The results of this study suggest that there are large gaps and inconsistent coverage in the statistical guidance provided by top-ranked journals across scientific disciplines. Future studies should investigate whether journal statistical guidance to authors is associated with improved selection, use, reporting, or interpretation of statistical analyses.

References

1. Strasak AM, Zaman Q, Marinell G, Pfeiffer K, Ulmer H. The use of statistics in medical research: a comparison of the New England Journal of Medicine and Nature Medicine. Am Statistician. 2007;61:47-55. doi:x10.1198/000313007X170242

2. Altman DG, Gore SM, Gardner MJ, Pocock SJ. Statistical guidelines for contributors to medical journals. Br Med J (Clin Res Ed). 1983;286:1489-1493.
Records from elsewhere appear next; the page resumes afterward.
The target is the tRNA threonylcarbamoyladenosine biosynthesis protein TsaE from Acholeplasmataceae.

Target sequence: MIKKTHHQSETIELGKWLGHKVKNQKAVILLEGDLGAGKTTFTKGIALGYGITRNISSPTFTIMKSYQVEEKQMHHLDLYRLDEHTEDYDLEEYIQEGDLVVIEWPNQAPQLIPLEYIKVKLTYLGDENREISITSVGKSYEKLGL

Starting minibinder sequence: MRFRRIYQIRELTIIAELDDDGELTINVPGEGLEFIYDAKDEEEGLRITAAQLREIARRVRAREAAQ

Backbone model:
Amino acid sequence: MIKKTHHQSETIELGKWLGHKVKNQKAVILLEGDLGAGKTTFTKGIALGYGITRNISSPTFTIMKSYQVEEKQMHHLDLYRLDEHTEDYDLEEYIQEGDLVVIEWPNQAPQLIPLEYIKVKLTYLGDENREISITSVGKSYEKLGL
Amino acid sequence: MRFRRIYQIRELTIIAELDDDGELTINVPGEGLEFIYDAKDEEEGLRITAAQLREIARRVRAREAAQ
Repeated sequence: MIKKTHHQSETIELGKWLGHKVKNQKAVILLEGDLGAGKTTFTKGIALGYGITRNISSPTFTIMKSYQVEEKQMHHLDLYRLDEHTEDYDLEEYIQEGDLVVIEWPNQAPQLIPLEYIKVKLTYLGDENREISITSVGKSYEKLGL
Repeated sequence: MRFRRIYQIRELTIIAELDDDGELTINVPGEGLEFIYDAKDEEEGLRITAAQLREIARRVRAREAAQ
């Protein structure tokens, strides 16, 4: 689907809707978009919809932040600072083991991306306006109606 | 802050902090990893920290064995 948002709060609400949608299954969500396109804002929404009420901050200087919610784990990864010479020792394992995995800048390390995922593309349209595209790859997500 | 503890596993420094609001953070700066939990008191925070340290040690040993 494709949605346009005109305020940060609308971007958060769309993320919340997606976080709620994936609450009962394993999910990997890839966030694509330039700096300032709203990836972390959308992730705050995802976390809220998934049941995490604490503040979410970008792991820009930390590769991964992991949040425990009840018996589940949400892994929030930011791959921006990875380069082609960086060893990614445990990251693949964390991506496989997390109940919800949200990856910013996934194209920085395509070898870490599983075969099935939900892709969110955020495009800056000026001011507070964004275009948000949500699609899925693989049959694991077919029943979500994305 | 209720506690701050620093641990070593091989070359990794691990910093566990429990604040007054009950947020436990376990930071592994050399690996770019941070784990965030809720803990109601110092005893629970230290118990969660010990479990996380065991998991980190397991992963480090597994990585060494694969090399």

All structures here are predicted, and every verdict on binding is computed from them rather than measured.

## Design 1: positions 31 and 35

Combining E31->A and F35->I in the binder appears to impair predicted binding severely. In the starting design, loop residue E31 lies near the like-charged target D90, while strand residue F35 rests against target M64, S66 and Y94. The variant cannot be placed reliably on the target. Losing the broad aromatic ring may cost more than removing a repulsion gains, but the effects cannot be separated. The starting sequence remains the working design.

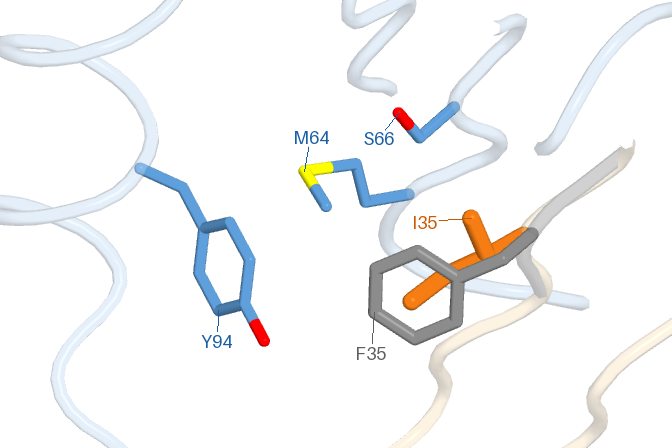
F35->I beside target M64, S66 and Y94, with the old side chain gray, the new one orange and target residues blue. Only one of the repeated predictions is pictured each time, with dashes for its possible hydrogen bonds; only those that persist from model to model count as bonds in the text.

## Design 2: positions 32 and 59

3. Schriger DL, Arora S, Altman DG. The content of medical journal instructions for authors. Ann Emerg Med. 2006;48:743-749. doi:10.1016/j.annemergmed.2006.03.028

1Department of Psychology, University of Amsterdam, Amsterdam, the Netherlands, hardwickete@gmail.com; 2QUEST Center for Responsible Research, Berlin Institute of Health at Charité–Universitätsmedizin Berlin, Berlin, Germany; 3Meta-Research Innovation Center at Stanford, Stanford University, Palo Alto, CA, USA; 4Department of Psychology, University of Cambridge, Cambridge, UK; 5Department of the Study of Religion, Aarhus University, Aarhus, Denmark; 6Meta-Research Innovation Center Berlin, QUEST Center for Transforming Biomedical Research, Berlin Institute of Health at Charité–Universitätsmedizin Berlin, Berlin, Germany; 7Departments of Medicine, Epidemiology and Population Health, Biomedical Data Science, and Statistics, Stanford University, Palo Alto, CA, USA

Conflict of Interest Disclosures

Tom E. Hardwicke receives funding from the European Union’s Horizon 2020 research and innovation program under Marie Skłodowska-Curie grant 841188. Maia Salholz-Hillel is employed as a researcher under research grants from the German Bundesministerium für Bildung und Forschung. Mario Malički is a co–editor in chief of Research Integrity and Peer Review. John P. A. Ioannidis is a codirector of the Peer Review Congress but was not involved in the review or decision of this abstract. The Meta-Research Innovation Center at Stanford is supported by a grant from the Laura and John Arnold Foundation, and the Meta-Research Innovation Center Berlin is supported by a grant from the Einstein Foundation and Stiftung Charité. No other disclosures were reported.